La Femme de Tchaïkovski, de Kirill Serebrennikov - Compétition officielle Festival de Cannes 2022

La chronique de Laura - La Femme de Tchaïkovski, de Kirill Serebrennikov - Compétition officielle Festival de Cannes 2022

Après avoir été partagés entre admiration et perplexité devant La Fièvre de Petrov en 2021, mon collègue et moi-même étions curieux de découvrir ce que Kirill Serebrennikov nous réservait cette année. Avec La Femme de Tchaïkovski, le réalisateur russe confirme sa maîtrise technique de la réalisation, faisant du plan séquence une fin en soi autant qu'un moyen de saisir au mieux les performances de ses deux immenses acteurs principaux. Chaque plan est d'une beauté formelle saisissante, faisant honneur aux visages, aux décors et aux costumes. La Russie du XIXe siècle n'en est pas pour autant sublimée, mais montrée sans fard, entre splendeur des grandes réceptions et austérité du quotidien.

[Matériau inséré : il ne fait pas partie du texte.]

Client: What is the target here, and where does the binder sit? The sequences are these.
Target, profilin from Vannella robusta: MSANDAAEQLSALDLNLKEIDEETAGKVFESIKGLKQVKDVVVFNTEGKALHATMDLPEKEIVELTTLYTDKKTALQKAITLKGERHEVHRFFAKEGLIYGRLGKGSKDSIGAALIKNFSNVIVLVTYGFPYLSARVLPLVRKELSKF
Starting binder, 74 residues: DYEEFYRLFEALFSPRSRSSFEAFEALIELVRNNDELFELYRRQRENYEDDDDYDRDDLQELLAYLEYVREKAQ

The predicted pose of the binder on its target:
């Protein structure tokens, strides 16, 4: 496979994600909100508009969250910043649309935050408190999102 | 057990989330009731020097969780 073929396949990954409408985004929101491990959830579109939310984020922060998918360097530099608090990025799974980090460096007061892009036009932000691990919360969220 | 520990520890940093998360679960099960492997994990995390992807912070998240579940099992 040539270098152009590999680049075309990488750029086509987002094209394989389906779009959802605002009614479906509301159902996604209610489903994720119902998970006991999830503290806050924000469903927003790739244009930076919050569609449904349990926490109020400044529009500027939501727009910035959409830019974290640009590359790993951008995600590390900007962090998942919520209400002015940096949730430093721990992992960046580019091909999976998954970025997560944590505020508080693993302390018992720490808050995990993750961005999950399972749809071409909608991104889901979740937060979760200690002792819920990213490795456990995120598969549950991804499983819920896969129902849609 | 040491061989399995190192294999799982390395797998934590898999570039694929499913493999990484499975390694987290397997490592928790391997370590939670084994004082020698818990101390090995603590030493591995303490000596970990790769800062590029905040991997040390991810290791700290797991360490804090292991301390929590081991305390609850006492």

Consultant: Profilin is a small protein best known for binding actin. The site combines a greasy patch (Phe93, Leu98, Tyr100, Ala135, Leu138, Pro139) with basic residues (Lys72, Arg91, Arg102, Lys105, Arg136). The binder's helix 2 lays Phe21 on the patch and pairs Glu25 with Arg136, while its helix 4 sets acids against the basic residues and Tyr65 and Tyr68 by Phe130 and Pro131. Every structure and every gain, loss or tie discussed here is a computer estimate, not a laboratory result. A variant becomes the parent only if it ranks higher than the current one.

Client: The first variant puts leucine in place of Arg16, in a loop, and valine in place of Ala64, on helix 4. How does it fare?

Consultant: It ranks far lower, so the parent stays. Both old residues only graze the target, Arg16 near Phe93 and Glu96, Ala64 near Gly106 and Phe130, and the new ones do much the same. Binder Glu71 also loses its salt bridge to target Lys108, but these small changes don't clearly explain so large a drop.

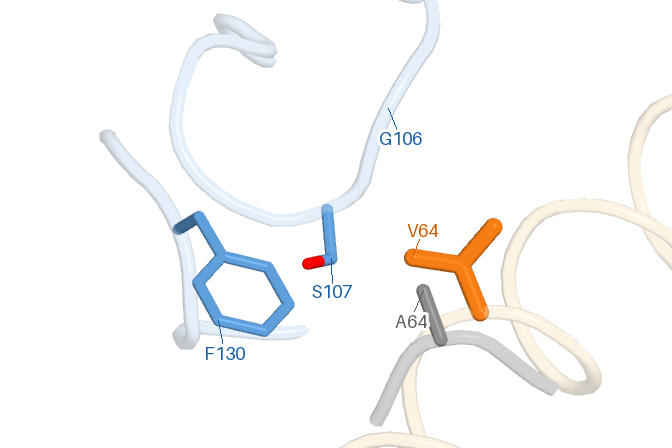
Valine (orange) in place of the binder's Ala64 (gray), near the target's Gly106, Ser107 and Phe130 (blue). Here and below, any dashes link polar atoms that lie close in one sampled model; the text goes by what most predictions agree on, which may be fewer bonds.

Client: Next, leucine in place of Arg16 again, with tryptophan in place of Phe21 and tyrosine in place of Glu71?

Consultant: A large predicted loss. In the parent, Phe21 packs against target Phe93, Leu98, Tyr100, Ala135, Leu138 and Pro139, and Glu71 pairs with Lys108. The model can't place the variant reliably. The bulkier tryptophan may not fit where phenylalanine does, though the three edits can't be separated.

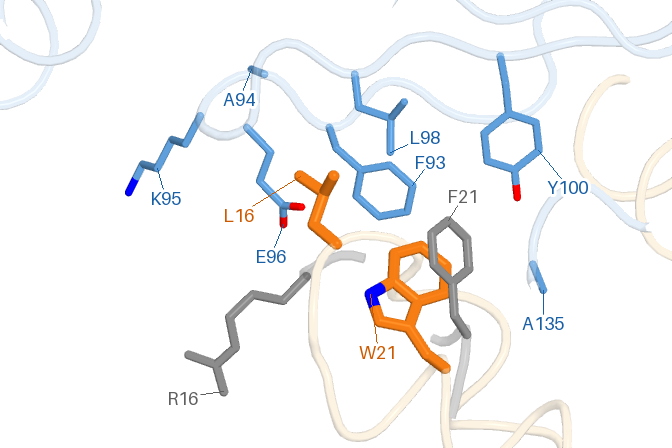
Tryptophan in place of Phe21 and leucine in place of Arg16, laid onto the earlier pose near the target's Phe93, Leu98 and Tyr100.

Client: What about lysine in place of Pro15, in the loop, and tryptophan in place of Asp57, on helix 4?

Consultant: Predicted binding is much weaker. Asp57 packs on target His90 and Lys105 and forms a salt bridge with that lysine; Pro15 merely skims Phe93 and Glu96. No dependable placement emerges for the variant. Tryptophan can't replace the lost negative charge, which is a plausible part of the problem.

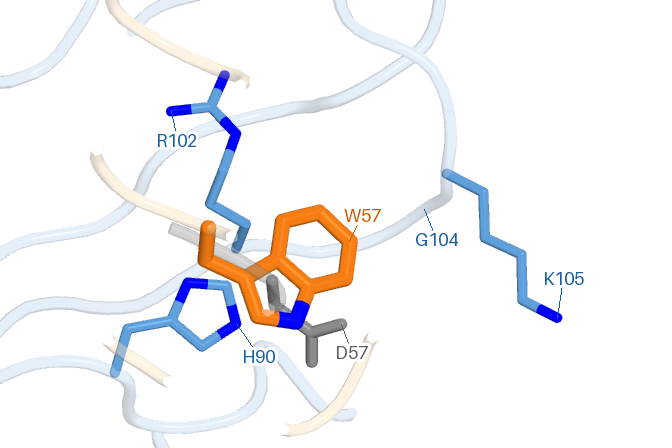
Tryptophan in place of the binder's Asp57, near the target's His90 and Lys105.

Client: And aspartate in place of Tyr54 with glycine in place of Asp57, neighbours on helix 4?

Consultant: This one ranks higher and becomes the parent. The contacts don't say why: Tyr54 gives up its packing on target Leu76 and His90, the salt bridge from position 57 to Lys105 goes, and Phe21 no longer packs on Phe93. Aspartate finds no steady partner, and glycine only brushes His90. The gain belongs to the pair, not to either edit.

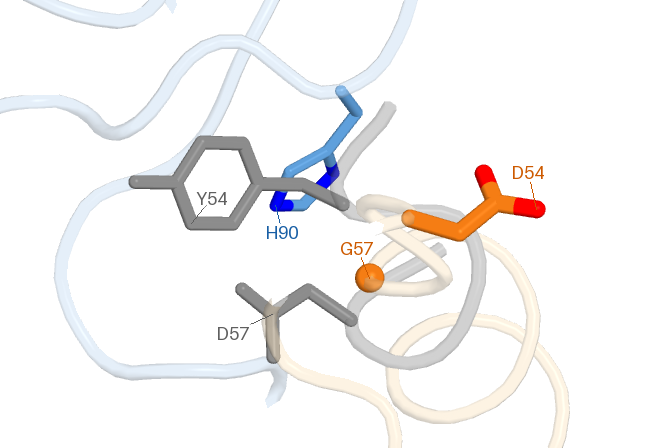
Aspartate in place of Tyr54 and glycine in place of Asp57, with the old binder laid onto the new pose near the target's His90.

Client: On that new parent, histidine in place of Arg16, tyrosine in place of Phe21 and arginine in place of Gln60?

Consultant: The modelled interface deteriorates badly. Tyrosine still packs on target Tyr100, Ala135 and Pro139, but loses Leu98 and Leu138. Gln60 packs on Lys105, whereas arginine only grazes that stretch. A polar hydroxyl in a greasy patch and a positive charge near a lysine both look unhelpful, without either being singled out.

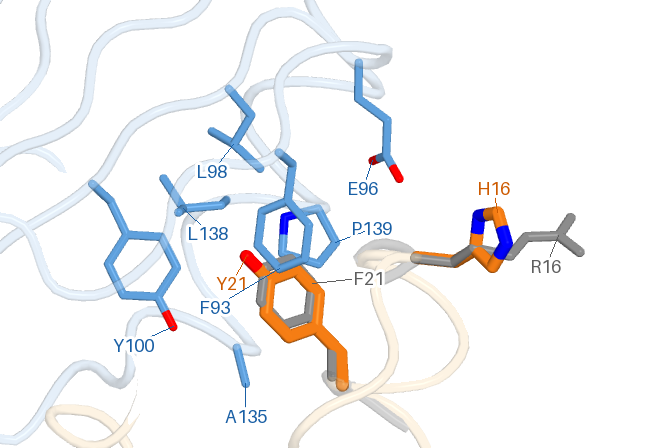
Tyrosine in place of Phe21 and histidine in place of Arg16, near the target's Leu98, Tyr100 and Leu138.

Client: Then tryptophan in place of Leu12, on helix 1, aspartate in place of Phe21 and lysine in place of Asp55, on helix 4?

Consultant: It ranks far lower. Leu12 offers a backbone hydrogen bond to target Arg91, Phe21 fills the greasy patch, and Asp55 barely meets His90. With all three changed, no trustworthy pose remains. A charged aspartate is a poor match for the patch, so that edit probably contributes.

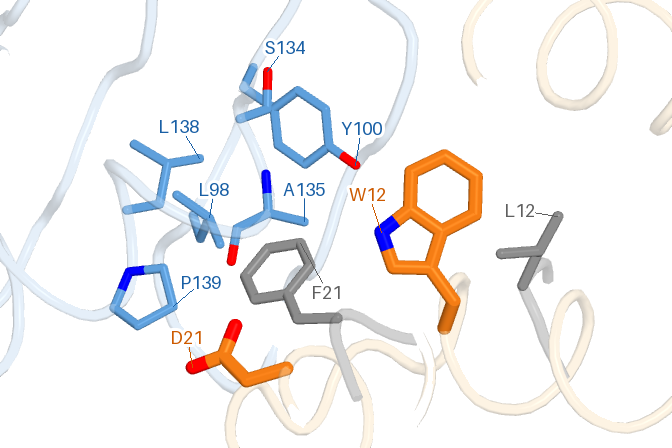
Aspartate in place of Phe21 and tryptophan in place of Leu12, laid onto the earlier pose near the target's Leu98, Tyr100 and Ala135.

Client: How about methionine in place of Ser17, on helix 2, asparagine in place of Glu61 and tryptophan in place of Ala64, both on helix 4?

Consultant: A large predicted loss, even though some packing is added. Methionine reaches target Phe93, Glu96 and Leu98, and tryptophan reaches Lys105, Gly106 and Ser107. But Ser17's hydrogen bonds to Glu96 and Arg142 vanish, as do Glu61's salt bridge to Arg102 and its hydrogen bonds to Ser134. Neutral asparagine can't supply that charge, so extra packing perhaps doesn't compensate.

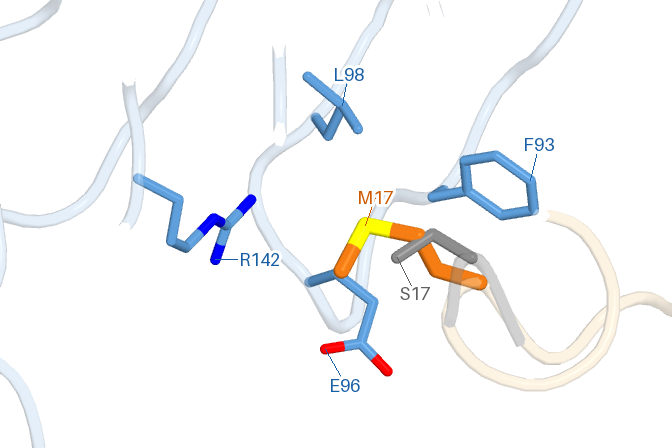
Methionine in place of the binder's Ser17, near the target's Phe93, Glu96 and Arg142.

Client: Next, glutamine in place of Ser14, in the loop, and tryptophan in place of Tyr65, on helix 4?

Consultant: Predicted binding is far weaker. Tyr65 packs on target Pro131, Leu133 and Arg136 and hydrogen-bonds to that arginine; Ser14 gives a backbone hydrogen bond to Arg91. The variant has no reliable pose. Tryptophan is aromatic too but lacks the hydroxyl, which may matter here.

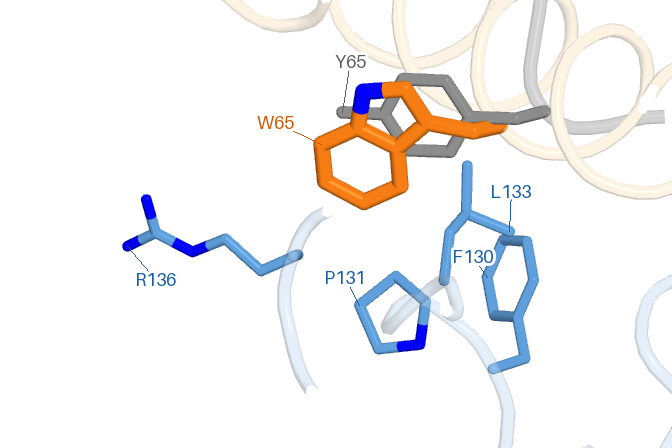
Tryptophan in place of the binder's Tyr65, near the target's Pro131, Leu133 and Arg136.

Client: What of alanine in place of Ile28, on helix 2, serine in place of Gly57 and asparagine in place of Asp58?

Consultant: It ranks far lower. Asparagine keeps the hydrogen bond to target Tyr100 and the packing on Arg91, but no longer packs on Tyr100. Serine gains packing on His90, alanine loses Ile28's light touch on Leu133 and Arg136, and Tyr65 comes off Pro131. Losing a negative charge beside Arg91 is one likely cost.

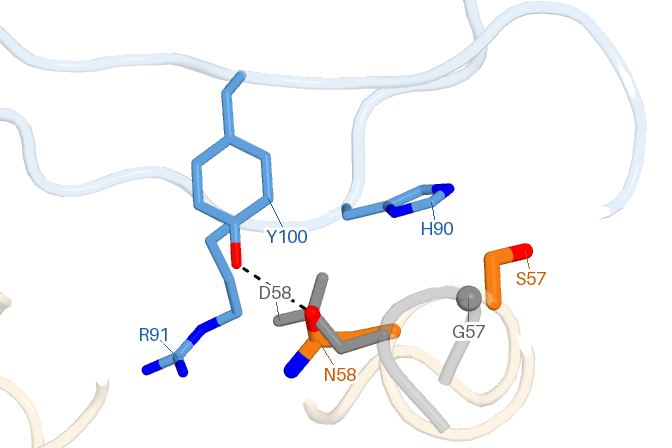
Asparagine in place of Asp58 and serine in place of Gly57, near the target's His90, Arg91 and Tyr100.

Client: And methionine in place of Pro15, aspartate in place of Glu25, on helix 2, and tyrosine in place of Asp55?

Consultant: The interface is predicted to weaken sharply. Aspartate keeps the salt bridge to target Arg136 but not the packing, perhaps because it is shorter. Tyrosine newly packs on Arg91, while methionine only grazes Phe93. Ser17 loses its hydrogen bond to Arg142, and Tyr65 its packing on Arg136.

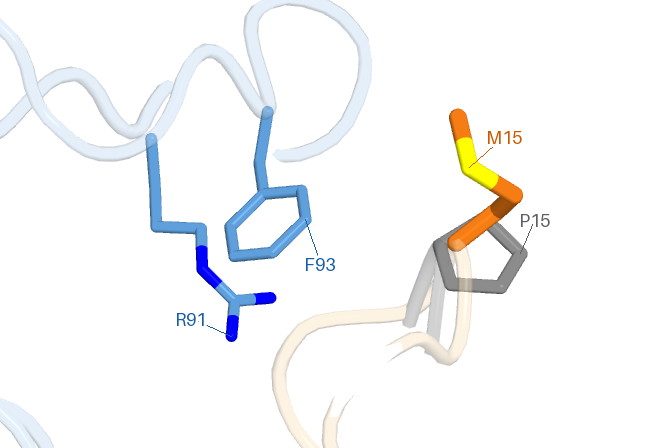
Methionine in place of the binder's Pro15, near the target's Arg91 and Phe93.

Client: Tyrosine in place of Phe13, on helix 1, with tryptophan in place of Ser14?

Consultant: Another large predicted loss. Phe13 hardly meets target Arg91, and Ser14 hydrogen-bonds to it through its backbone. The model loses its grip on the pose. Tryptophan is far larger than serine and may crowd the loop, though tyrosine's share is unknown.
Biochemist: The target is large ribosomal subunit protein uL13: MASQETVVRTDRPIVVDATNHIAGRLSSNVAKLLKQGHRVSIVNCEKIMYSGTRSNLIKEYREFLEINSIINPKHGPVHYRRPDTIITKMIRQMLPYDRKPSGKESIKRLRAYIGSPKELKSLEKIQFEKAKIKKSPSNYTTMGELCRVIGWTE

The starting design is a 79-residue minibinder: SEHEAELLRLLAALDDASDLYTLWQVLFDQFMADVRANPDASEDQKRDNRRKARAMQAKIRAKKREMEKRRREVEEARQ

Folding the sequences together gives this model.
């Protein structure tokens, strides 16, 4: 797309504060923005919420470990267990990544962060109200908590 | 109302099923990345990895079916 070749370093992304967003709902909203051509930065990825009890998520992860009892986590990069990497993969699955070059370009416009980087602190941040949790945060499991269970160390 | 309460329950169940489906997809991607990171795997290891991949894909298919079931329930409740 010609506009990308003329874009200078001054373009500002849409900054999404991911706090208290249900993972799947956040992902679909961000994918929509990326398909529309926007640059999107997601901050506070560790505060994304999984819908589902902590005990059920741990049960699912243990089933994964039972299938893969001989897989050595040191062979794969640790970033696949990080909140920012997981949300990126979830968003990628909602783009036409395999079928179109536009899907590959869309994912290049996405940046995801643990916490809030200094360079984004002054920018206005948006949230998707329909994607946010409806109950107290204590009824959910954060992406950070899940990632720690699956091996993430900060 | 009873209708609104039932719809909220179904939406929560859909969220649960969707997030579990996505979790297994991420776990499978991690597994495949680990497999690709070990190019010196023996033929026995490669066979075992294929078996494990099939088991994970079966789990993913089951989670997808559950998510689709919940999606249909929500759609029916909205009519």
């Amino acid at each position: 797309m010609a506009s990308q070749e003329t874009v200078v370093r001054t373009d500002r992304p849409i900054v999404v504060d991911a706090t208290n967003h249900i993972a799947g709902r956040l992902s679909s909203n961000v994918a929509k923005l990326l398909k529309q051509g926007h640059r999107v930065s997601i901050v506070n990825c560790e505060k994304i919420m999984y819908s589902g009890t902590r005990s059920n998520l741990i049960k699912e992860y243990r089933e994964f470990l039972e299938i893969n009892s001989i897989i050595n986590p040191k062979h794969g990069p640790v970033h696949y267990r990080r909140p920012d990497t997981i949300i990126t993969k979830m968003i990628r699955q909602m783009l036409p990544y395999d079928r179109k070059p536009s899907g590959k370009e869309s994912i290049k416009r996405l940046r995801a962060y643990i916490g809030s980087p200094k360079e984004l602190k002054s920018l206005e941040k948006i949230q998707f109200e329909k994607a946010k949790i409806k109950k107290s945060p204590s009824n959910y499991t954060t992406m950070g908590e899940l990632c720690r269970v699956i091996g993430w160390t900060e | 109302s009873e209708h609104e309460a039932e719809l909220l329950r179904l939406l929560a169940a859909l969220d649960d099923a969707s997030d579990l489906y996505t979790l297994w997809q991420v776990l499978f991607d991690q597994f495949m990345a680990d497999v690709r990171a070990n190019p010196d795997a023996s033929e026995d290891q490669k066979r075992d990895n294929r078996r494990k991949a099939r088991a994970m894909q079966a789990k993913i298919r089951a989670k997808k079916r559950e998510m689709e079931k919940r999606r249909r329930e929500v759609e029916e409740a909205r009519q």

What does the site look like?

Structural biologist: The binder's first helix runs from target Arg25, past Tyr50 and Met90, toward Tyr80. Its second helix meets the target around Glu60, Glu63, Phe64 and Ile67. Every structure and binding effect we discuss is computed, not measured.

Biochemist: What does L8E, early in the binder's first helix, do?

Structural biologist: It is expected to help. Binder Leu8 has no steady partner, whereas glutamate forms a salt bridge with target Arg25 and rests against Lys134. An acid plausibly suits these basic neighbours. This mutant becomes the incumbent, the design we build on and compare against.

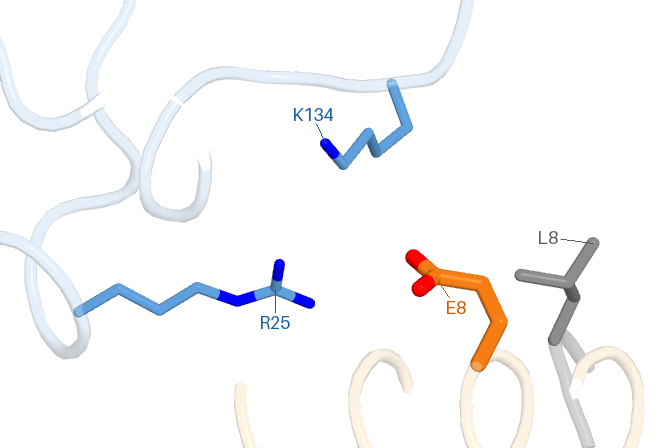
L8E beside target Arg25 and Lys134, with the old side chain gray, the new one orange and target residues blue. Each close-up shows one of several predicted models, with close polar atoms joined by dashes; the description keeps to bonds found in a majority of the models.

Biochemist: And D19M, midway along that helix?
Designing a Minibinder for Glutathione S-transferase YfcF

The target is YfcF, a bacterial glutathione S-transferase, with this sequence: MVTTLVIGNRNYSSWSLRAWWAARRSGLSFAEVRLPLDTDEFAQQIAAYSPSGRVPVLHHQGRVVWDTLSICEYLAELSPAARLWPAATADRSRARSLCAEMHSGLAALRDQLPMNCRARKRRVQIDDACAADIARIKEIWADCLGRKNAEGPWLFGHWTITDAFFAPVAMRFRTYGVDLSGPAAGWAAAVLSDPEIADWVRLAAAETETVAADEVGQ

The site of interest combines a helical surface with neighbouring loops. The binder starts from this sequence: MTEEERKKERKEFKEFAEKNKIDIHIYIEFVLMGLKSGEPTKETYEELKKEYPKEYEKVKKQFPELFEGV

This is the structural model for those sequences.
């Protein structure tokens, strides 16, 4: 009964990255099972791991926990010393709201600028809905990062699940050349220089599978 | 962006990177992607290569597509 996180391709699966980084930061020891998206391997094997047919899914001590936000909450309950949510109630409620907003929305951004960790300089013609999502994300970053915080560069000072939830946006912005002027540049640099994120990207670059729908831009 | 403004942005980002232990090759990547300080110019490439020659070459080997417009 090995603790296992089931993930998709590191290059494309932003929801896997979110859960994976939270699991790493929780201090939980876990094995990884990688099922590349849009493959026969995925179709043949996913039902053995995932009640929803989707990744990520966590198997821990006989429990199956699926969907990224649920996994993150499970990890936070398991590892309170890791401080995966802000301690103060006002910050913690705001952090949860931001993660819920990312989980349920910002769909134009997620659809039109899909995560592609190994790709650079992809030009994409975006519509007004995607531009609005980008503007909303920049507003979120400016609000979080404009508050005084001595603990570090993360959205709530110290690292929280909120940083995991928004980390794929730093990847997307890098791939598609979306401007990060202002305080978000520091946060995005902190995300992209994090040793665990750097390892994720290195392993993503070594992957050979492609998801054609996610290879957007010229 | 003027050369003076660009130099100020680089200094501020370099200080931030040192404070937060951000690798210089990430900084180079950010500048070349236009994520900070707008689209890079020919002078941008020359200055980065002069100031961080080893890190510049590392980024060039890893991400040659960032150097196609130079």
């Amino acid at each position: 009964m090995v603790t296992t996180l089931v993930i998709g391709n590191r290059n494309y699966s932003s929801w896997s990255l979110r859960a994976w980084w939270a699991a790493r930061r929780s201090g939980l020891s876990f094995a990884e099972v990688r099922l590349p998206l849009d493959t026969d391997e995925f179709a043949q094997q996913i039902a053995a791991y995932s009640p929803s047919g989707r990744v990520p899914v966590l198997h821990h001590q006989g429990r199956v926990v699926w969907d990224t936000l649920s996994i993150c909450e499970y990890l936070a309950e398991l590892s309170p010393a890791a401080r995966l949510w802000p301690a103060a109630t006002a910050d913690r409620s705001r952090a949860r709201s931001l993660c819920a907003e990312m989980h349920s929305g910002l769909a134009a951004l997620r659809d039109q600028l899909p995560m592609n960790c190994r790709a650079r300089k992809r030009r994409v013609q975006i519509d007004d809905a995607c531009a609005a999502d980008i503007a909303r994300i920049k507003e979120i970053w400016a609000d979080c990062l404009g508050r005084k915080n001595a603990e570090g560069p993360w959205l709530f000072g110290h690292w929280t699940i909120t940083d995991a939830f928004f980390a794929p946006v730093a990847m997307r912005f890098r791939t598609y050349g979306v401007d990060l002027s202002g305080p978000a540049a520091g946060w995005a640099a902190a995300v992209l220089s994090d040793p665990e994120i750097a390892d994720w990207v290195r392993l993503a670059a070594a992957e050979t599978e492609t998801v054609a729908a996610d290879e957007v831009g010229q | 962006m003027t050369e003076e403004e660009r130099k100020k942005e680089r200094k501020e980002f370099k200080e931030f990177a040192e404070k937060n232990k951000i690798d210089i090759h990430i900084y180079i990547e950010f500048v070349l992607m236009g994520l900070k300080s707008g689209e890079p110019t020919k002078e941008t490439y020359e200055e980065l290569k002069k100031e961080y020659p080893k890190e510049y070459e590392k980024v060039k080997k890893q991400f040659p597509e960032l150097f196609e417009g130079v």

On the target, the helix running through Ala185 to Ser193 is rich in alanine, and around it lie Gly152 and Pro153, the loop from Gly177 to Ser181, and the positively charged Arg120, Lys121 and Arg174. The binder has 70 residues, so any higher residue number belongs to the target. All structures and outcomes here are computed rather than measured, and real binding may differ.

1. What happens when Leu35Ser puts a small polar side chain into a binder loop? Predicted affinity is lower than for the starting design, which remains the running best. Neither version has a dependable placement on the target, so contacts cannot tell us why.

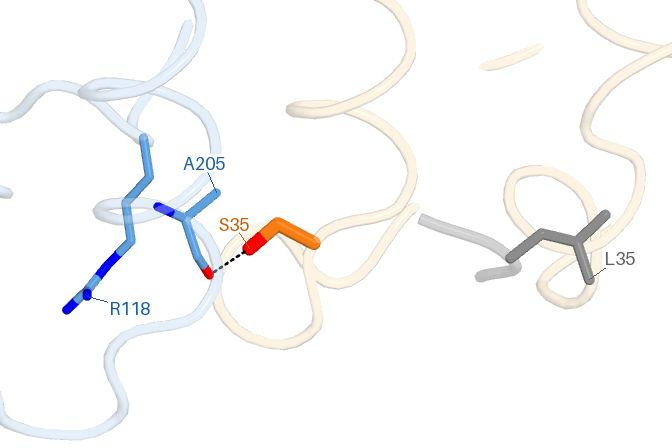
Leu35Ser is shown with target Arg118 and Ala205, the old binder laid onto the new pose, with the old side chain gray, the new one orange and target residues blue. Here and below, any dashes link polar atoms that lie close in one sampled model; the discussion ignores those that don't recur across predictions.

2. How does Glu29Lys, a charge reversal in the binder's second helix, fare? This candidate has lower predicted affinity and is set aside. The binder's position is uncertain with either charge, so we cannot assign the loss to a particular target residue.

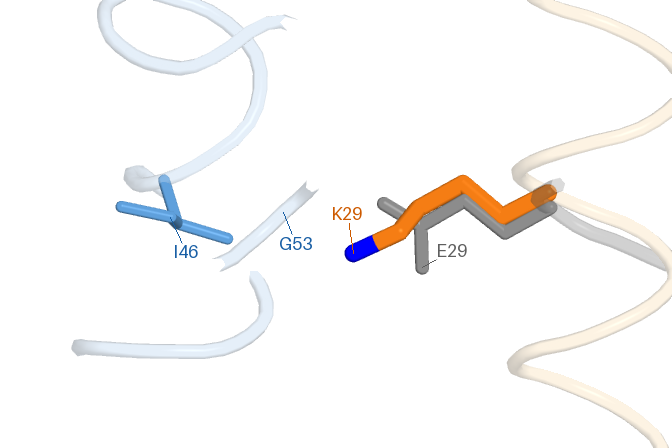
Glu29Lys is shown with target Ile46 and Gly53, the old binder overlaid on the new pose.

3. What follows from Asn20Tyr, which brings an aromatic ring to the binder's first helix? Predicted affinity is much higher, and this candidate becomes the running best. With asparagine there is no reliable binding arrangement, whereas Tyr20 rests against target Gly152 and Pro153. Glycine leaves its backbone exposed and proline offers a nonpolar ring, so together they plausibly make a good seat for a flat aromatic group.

Antonina Milioukova, jeune femme aisée et brillante, tombe éperdument amoureuse du fameux compositeur Pyotr Illitch Tchaïkovski, et lui fait une cour virulente et maladroite. Dire que celui-ci n'y est que très peu réceptif serait un bel euphémisme. Pour des raisons qui lui appartiennent, toutes mauvaises, il accepte cependant de l'épouser, avant de l'abandonner brusquement et entièrement. Mais un amour comme celui-là est incompatible avec la raison, et la femme de Tchaïkovski entend bien le rester, jusqu'au bout et quoi qu'il en coûte. Au prix de sa dignité, son amour propre et sa place dans la société, elle fait son choix et reste fidèle à son premier sentiment. En mettant un homme sur un piédestal dont il n'a jamais voulu, ignorant tous les avertissements, elle se fait consumer par un amour absolu et non réciproque.
Kirill Serebrennikov capture avec subtilité la cruauté de cette vie consacrée à un mirage, mettant son talent pur et sa poésie déroutante au service d'un scénario plus linéaire mais non moins puissant que celui de son précédent film.
L'hommage d'un grand artiste à la groupie d'un immense pianiste, qui l'a effectivement suivi jusqu'en enfer.